The Beginning Was Not the Beginning.
When I first began training with Dr Gabor Mate, the renowned trauma and addiction expert, it was not in a room lined with books and candles, but through the sterile intimacy of a screen. Our work was entirely online, a strangely modern portal to something profoundly ancient. The space between us was digital, but the process was unflinchingly human. And in that space, a war that had long been waged inside me began to lose its grip.It’s not the kind of war fought with guns, I wouldn’t know; we used torpedoes. I served aboard HMS Conqueror during the Falklands War, deep in the quiet, cold cathedrals of the sea.

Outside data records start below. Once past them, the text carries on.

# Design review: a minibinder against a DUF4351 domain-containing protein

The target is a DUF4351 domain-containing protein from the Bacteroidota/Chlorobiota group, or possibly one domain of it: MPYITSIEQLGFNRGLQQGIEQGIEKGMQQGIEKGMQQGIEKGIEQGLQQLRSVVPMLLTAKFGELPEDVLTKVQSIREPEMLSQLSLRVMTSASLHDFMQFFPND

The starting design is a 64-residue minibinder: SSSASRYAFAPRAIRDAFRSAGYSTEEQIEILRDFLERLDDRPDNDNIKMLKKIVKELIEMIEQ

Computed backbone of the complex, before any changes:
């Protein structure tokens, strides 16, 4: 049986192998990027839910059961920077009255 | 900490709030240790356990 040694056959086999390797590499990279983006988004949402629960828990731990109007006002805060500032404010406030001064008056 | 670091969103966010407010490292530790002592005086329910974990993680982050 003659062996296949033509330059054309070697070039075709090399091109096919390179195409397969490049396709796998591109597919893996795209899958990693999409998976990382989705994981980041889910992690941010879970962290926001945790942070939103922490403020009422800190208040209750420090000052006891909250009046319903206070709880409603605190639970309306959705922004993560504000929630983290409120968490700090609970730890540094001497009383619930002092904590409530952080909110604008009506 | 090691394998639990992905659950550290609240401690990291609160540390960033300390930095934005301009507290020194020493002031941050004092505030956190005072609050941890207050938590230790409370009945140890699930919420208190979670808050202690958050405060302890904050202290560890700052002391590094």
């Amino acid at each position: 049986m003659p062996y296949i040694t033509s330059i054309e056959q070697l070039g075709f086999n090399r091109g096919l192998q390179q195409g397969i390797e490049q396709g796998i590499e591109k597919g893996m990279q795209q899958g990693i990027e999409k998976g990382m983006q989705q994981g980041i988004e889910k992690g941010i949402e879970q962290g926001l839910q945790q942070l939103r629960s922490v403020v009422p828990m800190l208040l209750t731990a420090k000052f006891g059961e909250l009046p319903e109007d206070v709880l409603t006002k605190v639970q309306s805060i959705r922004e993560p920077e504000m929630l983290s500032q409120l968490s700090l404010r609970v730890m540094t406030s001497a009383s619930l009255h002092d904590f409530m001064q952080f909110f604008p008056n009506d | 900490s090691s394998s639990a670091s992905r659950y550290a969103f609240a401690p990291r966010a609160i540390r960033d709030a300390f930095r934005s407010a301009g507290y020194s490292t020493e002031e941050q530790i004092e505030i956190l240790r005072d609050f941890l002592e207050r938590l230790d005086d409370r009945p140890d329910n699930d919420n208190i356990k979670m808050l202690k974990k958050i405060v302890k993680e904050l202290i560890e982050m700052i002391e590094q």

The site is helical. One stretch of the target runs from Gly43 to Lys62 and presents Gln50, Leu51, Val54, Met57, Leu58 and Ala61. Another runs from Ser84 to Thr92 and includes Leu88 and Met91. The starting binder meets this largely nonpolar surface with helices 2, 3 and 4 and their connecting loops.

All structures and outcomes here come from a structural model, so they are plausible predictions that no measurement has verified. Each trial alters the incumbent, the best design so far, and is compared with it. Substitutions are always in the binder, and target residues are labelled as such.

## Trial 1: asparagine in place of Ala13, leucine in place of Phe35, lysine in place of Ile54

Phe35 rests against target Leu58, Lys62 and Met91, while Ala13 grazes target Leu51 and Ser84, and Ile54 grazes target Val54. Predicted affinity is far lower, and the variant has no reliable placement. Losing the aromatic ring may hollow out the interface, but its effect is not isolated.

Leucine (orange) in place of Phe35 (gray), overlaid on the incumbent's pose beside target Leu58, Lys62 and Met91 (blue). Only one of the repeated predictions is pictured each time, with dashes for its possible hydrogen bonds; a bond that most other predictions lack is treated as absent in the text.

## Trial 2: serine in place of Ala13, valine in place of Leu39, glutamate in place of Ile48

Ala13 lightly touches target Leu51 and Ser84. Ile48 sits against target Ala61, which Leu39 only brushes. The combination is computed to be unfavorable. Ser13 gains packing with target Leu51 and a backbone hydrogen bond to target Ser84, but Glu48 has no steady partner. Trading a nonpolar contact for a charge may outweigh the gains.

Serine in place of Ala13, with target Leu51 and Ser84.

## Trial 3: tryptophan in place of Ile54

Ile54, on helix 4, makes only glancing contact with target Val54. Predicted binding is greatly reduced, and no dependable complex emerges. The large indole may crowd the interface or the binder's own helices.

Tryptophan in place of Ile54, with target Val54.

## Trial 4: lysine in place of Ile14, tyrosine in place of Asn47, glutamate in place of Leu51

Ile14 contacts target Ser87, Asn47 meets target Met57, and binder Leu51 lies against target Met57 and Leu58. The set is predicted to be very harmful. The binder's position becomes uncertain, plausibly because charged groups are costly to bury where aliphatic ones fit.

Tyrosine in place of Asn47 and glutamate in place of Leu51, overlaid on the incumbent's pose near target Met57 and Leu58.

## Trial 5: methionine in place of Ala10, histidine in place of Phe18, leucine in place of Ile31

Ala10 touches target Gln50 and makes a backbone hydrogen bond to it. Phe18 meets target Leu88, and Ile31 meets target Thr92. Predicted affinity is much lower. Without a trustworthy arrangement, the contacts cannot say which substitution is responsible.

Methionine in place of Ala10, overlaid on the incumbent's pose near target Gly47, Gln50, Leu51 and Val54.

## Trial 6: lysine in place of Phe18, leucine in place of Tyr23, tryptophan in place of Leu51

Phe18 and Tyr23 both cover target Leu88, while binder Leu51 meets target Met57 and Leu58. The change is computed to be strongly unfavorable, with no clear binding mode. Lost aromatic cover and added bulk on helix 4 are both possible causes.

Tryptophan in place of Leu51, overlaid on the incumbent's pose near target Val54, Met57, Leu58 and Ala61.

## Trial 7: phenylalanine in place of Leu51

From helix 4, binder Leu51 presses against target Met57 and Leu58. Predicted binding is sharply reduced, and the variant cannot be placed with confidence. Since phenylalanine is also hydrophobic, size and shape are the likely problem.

That part of my life and my childhood shaped everything that came after. Sailor. Engineer. Therapist. Father. Husband. Patient. Plant medicine facilitator/healer. Each identity is a precision-made mask, worn long enough to forget it wasn’t the face beneath. I had brought all of them, a fractured council of selves, to learn under a man who had no interest in fixing anyone, only in witnessing.
Two and a half years later, I can say that truth won. Eventually. It wasn’t swift. It came in waves, silences, and uncomfortable moments of confrontation with my carefully curated image. You spend a lifetime armouring up and then find that the most painful part is learning to take it off without falling apart.
Trauma Has a Good Memory.
Dr Gabor Mate’s trauma-informed approach doesn’t deal in performance. He deals in presence. He doesn’t diagnose; he observes. And when he reflects you back to yourself, it’s disarming in the way only profound honesty can be.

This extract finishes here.